Vuoi lavorare? Qui si lavora! Lavorare per produrre, produrre per costruire, costruire qualcosa disfacendo se stessi. Produzione di pazzi esaltati che non hanno una vita perchè la loro vita è volta esclusivamente alla produzione di soldi, soldi spesi dal web perchè tempo per andarsene nei negozi, a parte una volta al mese e sempre rigorosamente di corsa, proprio non ce n'è perchè qui si produce pazzi, pazzi da competizione. Non esiste il passo perchè si va solo di corsa, non esiste il relax perchè qui si produce, si produce pazzi che non possono fermarsi - chi si ferma è perduto!

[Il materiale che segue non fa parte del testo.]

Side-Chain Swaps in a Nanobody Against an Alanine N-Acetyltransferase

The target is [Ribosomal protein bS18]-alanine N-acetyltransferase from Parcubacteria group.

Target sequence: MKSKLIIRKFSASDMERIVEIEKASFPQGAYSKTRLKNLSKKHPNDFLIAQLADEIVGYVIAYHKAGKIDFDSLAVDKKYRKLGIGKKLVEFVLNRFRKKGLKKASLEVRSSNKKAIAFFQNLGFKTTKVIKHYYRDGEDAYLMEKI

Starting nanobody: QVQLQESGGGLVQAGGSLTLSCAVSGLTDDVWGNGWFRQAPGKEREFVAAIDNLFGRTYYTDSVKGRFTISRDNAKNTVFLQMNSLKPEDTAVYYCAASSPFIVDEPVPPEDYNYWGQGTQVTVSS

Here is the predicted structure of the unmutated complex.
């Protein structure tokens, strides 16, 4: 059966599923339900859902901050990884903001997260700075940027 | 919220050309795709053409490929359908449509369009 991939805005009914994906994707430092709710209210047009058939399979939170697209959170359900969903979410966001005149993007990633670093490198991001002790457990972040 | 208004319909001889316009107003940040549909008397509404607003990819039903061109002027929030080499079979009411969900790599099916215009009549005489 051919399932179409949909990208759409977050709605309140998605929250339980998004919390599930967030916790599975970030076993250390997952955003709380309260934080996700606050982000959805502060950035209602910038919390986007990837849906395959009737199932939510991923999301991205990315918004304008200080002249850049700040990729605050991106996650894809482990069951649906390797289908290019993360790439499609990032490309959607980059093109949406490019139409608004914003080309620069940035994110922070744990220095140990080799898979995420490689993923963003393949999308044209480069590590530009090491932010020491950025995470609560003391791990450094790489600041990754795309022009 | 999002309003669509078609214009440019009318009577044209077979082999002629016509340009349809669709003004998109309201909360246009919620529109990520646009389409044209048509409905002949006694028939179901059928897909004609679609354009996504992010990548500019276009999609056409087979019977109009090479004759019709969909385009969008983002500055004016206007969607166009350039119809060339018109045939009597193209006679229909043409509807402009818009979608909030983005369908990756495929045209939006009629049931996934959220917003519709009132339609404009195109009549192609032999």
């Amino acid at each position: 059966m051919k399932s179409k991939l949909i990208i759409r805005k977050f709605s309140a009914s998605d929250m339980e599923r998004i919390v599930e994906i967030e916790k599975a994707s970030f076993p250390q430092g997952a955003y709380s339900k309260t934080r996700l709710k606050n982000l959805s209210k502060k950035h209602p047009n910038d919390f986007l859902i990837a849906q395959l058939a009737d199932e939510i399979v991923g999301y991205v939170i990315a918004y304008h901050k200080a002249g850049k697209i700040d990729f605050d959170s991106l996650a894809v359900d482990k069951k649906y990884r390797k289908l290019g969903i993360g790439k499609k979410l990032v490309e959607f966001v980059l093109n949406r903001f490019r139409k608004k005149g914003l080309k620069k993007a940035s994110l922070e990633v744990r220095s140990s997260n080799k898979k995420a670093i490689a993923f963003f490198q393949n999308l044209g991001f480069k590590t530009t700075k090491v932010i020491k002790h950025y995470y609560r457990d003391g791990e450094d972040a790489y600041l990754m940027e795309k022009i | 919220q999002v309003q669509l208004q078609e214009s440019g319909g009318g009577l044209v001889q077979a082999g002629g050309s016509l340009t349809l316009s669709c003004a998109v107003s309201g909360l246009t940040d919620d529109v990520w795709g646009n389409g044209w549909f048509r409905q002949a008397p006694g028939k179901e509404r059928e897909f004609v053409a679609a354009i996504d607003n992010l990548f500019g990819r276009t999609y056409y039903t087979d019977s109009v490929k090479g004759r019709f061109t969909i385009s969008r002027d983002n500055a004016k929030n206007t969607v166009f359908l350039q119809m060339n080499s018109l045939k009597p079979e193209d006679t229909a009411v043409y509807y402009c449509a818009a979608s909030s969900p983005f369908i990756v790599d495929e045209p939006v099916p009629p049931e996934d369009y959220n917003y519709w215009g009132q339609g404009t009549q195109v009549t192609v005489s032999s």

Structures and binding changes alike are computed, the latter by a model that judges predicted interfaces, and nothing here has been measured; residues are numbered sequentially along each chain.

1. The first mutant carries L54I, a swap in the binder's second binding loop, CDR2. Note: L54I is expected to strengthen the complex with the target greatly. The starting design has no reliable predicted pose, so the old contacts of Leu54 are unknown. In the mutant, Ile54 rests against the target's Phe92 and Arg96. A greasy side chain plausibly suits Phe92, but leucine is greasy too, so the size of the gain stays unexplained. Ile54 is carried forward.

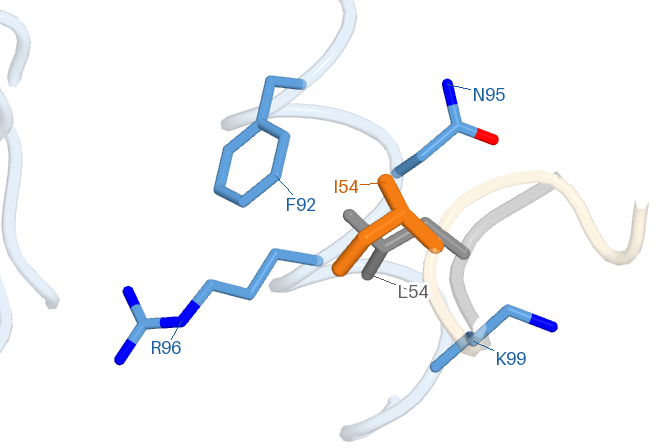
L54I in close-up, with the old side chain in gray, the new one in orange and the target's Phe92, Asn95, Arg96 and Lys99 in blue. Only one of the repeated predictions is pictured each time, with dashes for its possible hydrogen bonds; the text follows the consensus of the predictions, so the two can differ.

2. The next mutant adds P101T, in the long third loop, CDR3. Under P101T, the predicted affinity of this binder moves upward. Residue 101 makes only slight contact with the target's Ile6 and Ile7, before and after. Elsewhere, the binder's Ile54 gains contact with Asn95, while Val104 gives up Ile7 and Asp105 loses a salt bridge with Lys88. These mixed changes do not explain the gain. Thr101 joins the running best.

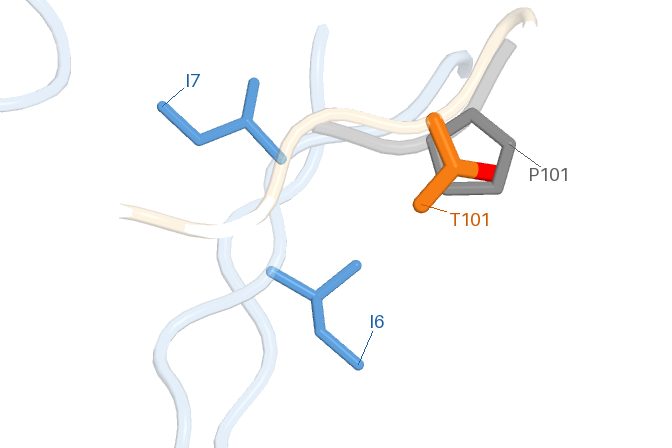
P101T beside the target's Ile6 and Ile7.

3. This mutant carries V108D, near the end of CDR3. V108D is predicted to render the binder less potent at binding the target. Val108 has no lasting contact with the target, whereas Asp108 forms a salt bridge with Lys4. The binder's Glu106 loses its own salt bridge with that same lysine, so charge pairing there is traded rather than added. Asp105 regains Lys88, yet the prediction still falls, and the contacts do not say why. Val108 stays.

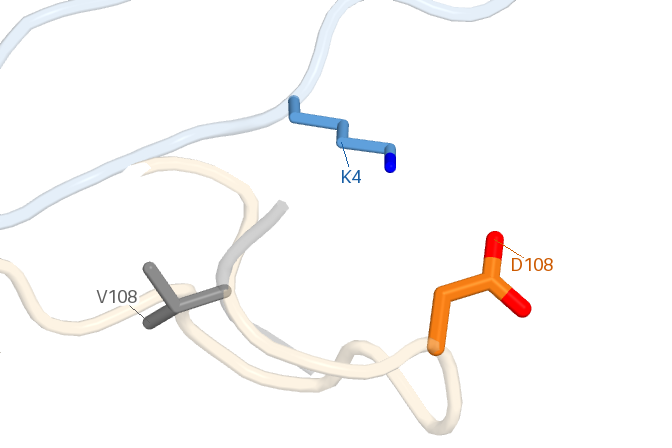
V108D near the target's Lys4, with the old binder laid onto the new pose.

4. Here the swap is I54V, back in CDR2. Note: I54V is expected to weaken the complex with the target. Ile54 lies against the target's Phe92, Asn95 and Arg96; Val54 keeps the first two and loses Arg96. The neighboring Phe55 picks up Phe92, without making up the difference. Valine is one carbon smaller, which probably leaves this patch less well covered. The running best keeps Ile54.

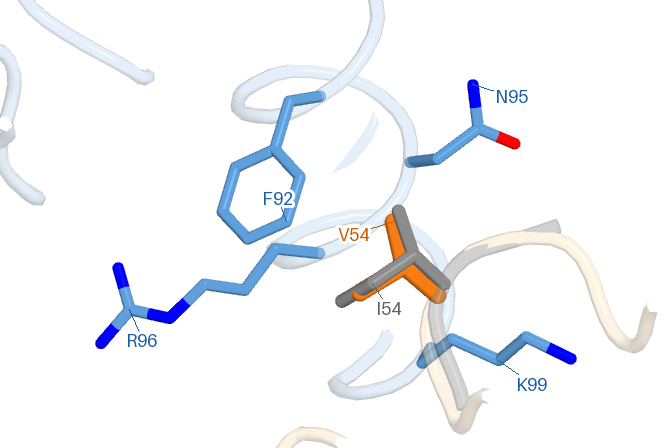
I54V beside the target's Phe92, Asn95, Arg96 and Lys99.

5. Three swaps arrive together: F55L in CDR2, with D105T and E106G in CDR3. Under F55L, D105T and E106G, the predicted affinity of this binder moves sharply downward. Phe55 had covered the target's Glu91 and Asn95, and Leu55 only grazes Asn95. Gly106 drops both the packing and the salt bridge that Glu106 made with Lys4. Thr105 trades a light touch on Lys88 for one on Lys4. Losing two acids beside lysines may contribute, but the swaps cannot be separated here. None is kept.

La lingua è quella standard così che tutti si capiscano - ed è lo slang della produzione,- il colore è lo stesso per tutti procedendo a grandi passi verso ottimi standard di alto livello, ed è il grigio che va per la maggiore, unito al blu, blu scuro elegante. Il volto è sempre attento e pronto a pensare al lavoro perchè qui si produce, si produce pazzi, e non si pensa a niente, nemmeno al lavoro ma ciò che conta è l'espressione della faccia che è volta alla produzione, produzione di pazzi, una faccia come quella dei manichini che non ride mai che non piange mai che non sente nè il freddo nè il caldo ma che si mantiene lì, nella vetrina immobile, guardando il cliente perchè deve produrre e vendere, produrre pazzi.

Il treno arriva e ci si sale su, tutti tristi - macchè tristi, stiamo lavorando! - tutti presi - macchè presi, stiamo lavorando! - tutti attenti - eh sì, stiamo lavorando! - tutti vicini - macchè vicini, senti che puzza che fa questo, io devo andare a lavorare! - tutti in fretta - eh devo andare a lavorare!

La città della produzione non ammette errore: se vuoi essere colorato sembrerai una farfalla in pieno centro nel cemento. La sua leggiadria si contrappone alla pesantezza e alla durezza del cemento e certo trova posto anche lei lì, su qualche fiore di qualche aiuola ma il suo pensiero va, certamente, ai prati fioriti lasciati dove ancora esiste il sole. Il sole è stato spento - causa un emendamento della città della produzione di qualche tempo fa - sostituito da neon che fanno sempre luce affinchè non ci sia più differenza fra il giorno e la notte e così tutti possano produrre senza sosta ed interruzioni per aumentare le entrate e di conseguenza i guadagni netti stagionali. Perchè qui si produce, si produce pazzi, pazzi professionisti, professionalmente e umanamente pazzi, rigorosamente pazzi in grigio afrettati per la fretta rispettosi delle scadenze pazze di cui si sono pazzamente accordati per produrre, produrre pazzi, senza punti di discontinuità, standardizzando il tutto, facendo divenire la città della produzione una vera e propria macchina infernale, infermabile, fin quando non si spaccherà qualche ingranaggio come succede ai treni vecchi che sembrano perfetti ma sono vecchi ma si vedono perfetti - lo scopriranno prima o poi - ma producono, producono pazzi.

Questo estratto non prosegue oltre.